### ACTIVITY
Work out how many lines in the entries below include the word "bonds", and give only that figure.

[Source records]
········
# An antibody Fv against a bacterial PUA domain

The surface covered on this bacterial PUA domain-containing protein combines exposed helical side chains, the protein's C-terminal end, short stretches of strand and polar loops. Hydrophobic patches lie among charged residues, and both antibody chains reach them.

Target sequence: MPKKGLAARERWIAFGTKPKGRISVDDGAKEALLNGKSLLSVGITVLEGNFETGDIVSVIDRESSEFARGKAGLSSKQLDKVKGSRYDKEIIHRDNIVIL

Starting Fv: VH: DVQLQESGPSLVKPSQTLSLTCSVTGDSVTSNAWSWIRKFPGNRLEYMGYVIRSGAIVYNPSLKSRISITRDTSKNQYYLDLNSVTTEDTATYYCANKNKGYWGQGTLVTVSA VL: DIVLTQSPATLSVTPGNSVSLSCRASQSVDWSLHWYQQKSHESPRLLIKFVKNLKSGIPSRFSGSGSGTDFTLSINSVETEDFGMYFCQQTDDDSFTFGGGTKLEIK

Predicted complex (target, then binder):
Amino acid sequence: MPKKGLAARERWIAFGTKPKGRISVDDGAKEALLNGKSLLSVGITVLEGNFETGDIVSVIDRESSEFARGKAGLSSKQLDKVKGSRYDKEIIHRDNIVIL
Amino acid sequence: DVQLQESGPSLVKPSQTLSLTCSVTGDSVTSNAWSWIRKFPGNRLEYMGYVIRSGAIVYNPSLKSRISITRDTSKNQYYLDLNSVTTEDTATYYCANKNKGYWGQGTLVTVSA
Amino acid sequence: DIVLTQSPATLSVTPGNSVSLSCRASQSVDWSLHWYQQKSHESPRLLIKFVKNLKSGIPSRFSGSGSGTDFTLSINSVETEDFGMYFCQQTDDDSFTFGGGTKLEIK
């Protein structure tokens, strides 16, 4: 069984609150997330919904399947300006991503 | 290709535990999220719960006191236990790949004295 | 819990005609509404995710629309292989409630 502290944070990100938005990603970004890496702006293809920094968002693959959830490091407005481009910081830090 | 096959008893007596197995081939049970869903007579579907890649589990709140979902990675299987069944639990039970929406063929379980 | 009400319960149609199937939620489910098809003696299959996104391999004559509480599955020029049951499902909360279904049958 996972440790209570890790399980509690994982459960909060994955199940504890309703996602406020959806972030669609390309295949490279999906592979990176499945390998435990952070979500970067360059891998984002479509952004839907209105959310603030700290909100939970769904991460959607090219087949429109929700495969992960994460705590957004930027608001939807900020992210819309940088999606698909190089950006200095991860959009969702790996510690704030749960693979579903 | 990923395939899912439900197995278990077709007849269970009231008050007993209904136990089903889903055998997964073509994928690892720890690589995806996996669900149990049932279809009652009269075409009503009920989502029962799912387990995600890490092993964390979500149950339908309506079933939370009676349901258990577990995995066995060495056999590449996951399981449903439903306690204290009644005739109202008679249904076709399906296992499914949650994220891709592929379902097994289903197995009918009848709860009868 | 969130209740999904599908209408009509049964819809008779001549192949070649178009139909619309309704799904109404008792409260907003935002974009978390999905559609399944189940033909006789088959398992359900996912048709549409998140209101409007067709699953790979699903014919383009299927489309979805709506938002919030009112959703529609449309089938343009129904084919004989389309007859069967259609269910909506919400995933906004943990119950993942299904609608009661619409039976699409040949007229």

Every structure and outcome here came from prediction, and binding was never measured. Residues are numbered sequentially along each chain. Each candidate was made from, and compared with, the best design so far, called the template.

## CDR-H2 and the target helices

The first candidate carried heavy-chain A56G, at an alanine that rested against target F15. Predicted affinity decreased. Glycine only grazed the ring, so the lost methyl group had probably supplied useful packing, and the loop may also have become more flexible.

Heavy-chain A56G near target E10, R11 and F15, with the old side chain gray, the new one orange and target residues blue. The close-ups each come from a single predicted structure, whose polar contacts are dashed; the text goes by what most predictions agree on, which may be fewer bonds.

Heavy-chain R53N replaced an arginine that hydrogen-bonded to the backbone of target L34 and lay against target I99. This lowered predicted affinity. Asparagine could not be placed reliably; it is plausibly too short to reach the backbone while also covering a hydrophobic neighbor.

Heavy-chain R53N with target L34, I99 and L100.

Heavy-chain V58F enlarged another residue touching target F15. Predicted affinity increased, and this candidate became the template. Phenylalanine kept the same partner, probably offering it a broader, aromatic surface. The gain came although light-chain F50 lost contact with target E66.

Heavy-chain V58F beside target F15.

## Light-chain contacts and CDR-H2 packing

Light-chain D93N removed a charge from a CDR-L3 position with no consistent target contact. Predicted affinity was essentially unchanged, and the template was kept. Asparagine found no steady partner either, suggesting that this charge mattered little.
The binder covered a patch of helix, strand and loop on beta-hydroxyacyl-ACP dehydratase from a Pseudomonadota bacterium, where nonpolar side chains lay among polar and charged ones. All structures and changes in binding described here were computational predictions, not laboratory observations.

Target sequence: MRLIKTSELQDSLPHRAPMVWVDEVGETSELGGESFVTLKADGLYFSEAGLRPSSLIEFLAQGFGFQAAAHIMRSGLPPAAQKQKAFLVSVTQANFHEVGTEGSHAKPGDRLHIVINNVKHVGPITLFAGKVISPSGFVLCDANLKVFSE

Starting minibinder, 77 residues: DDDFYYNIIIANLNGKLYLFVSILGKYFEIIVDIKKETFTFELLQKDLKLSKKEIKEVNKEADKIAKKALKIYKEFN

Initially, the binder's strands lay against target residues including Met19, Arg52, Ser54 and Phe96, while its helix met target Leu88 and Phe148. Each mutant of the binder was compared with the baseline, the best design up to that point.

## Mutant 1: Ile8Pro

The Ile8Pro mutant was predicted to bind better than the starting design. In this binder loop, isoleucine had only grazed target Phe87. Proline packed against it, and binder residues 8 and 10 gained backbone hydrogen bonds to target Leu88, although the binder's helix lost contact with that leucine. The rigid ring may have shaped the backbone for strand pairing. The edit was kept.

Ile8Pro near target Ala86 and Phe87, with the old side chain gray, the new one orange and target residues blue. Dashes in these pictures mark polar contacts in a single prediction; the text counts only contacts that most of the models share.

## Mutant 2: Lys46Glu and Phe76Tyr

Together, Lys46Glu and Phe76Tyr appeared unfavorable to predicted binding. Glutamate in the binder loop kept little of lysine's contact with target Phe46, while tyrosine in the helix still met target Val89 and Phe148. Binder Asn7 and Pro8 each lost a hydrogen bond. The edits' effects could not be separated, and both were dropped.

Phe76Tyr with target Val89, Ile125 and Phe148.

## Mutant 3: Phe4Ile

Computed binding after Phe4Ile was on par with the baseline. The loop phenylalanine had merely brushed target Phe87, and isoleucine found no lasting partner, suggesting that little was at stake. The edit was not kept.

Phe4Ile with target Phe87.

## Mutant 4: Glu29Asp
········
### RESULT OF THE EXERCISE
2